**Collection entries**
[Start of Attachment]

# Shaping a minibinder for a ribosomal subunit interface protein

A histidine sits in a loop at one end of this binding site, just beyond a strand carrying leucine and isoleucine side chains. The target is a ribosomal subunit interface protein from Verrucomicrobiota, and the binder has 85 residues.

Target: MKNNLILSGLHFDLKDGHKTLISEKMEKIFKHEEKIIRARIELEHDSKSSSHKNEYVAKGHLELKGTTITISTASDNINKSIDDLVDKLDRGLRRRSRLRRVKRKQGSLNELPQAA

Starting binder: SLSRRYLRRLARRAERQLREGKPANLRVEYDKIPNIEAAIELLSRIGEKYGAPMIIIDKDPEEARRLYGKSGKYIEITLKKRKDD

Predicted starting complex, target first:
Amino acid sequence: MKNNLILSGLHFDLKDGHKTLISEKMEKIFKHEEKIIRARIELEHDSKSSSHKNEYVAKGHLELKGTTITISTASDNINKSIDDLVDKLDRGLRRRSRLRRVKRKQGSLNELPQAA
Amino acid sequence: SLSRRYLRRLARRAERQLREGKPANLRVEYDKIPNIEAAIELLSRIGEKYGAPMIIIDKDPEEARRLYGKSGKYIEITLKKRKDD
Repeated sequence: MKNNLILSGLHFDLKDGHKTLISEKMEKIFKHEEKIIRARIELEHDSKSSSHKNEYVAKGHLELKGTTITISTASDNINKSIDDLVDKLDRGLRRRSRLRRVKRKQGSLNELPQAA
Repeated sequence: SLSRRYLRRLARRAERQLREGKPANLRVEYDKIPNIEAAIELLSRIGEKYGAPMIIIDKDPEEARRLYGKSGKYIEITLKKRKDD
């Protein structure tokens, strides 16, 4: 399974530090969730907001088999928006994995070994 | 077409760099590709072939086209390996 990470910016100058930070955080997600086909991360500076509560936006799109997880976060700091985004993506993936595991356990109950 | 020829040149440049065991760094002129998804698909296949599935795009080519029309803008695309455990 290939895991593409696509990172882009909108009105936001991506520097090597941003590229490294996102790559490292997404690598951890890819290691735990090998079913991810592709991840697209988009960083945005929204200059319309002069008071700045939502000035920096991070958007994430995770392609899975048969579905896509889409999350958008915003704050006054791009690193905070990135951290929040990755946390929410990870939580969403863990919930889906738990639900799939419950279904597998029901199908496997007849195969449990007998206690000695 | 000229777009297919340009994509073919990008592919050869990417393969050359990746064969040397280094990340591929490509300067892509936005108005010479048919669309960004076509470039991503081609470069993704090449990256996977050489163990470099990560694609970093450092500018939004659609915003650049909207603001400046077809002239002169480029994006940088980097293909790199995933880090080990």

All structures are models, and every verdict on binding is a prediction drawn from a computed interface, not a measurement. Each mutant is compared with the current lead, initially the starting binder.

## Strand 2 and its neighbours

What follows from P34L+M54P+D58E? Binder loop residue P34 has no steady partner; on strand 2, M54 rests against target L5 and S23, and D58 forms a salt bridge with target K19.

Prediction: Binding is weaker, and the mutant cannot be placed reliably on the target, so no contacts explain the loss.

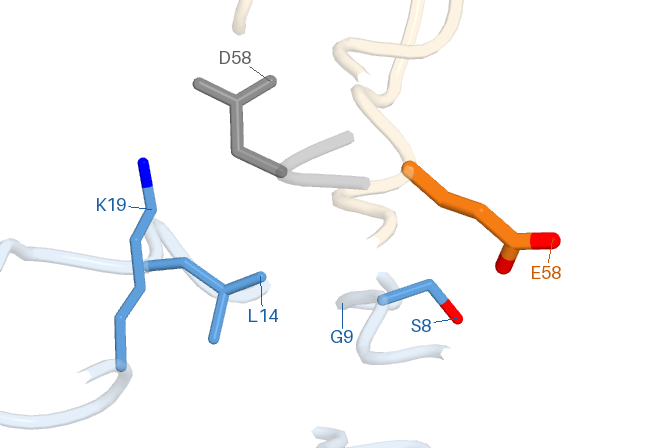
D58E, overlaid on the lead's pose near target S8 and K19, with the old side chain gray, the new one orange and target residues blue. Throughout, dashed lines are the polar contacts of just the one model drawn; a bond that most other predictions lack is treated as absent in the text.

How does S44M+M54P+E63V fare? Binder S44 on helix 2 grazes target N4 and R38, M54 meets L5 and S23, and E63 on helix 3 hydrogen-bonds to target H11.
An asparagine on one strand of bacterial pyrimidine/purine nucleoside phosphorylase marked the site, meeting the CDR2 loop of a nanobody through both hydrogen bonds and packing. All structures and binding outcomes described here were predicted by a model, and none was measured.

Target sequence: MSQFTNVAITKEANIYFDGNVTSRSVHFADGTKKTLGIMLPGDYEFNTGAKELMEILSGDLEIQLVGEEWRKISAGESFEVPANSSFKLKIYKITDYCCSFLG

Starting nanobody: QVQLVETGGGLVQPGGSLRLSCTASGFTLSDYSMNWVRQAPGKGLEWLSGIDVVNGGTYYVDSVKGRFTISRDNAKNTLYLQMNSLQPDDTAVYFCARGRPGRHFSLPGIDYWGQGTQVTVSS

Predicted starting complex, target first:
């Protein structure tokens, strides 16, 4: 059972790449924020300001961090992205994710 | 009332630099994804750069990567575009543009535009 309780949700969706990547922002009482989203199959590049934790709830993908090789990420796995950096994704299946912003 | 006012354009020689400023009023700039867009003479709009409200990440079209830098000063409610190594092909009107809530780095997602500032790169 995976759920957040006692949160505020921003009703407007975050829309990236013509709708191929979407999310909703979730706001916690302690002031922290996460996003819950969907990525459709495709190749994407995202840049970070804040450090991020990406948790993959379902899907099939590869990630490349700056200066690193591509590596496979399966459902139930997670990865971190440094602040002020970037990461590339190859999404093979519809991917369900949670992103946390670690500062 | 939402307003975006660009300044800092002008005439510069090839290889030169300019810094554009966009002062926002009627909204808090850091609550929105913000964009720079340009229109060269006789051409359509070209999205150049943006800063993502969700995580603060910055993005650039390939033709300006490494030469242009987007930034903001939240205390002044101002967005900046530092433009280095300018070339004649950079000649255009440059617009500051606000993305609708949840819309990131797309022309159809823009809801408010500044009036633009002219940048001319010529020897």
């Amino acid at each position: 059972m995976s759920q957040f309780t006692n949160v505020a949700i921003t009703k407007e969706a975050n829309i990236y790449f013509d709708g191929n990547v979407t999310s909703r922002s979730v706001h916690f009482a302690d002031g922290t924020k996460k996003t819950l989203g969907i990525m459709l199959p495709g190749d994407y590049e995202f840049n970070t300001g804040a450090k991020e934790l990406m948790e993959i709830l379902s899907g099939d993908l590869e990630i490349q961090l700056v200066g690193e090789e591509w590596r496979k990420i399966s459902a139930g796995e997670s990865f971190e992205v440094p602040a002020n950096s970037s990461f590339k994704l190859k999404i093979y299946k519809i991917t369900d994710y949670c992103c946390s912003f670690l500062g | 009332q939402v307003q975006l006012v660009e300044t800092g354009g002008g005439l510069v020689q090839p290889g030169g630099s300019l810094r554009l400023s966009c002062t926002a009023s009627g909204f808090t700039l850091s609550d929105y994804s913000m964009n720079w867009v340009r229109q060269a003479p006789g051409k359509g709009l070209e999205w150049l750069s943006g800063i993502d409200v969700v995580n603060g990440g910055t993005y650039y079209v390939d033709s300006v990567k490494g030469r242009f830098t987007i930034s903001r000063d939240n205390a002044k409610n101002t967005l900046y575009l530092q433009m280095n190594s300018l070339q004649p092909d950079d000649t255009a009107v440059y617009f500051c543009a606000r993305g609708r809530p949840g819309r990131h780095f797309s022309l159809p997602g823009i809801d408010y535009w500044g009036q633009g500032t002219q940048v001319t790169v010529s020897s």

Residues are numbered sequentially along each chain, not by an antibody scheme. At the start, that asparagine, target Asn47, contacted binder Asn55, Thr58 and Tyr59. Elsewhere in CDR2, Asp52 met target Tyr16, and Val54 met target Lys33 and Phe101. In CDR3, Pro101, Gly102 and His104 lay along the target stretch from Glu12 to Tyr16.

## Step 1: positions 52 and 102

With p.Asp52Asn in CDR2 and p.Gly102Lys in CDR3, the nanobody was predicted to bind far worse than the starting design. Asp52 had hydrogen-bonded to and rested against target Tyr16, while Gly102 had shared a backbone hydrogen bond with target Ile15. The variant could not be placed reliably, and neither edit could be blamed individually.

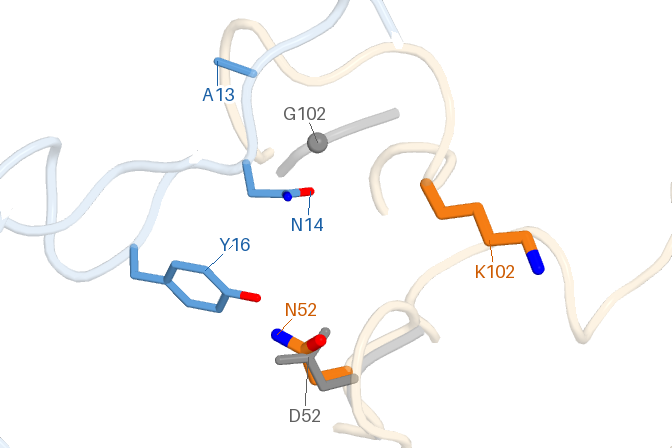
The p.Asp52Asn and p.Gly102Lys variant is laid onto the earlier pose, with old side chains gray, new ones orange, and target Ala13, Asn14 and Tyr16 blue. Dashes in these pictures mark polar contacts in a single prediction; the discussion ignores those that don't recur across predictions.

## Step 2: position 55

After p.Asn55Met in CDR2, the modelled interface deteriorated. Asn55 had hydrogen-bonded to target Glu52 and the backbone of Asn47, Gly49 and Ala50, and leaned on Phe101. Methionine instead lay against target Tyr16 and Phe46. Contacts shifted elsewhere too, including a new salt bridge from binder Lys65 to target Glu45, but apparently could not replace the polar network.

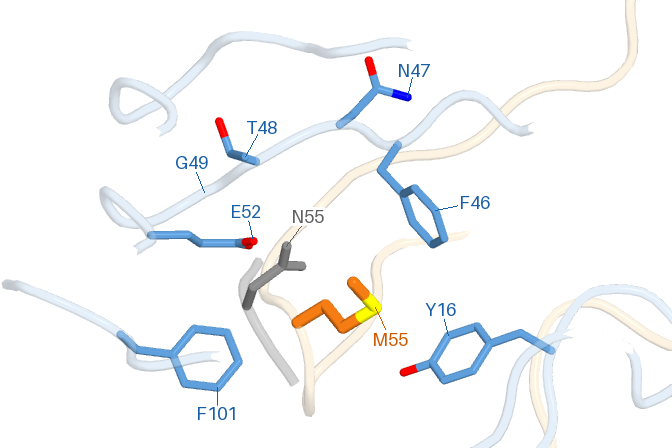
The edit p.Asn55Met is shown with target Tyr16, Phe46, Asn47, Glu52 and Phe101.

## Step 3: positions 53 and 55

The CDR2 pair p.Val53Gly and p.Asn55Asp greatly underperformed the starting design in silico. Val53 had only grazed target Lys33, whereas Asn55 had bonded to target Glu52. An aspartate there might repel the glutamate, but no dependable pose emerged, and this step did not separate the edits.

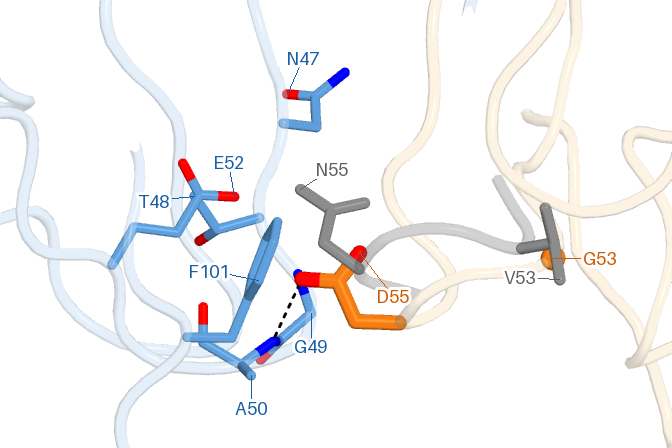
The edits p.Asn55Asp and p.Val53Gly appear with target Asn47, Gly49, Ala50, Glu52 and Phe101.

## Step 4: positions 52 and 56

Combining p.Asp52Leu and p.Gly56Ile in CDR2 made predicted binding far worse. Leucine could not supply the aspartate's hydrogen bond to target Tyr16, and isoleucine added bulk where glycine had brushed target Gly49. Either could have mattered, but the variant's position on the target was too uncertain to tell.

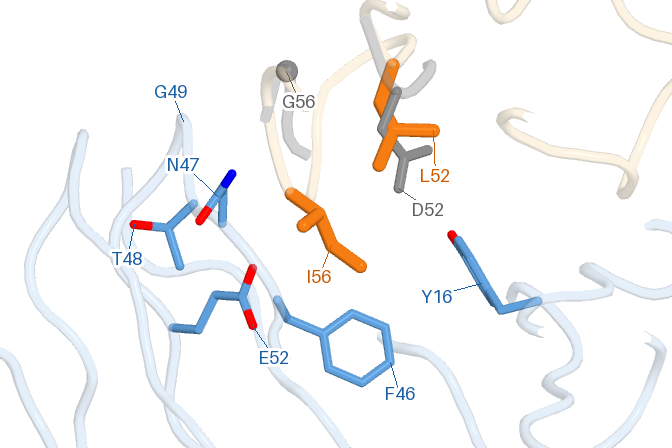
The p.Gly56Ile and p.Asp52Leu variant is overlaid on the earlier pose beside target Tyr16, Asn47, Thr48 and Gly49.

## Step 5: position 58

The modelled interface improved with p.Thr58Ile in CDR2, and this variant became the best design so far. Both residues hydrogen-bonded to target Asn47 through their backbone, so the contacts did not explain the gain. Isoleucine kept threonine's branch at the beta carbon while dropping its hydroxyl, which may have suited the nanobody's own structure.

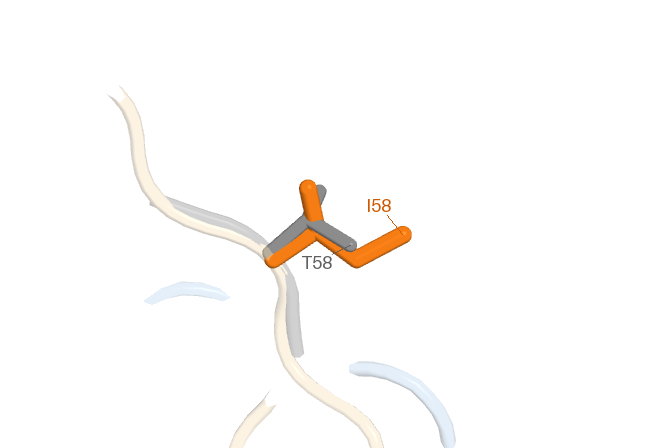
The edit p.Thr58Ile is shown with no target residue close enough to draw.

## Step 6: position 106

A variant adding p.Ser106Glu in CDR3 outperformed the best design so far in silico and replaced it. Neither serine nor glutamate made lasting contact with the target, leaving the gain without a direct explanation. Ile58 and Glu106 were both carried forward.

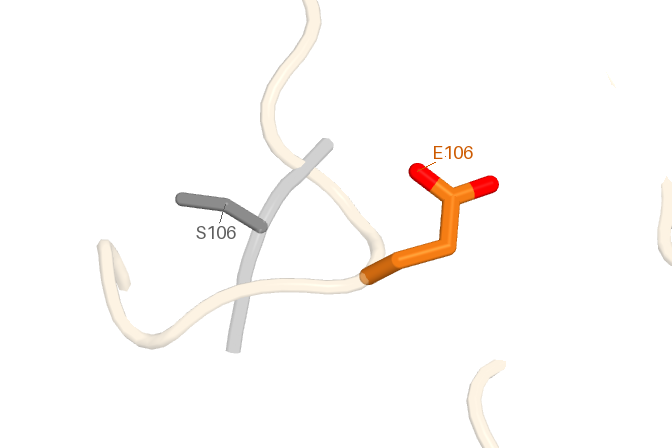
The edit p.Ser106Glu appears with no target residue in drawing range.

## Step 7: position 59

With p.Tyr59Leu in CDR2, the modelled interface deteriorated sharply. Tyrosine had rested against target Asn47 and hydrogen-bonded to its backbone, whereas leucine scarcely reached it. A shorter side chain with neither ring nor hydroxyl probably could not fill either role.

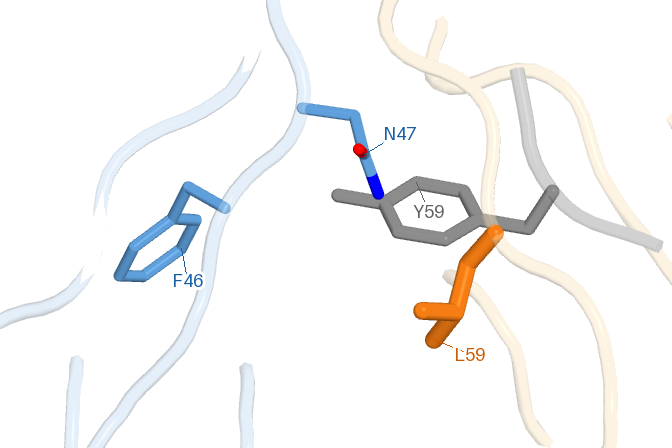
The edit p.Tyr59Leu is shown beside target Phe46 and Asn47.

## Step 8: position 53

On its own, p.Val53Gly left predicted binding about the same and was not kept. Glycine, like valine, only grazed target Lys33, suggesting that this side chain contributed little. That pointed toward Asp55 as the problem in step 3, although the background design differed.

[End of Attachment]

What are the lines above, starting at the one with "## Step 7: position 59" and ending at the one with "With p.Tyr59Leu in"? Give them again exactly, and only them.

## Step 7: position 59

With p.Tyr59Leu in CDR2, the modelled interface deteriorated sharply. Tyrosine had rested against target Asn47 and hydrogen-bonded to its backbone, whereas leucine scarcely reached it. A shorter side chain with neither ring nor hydroxyl probably could not fill either role.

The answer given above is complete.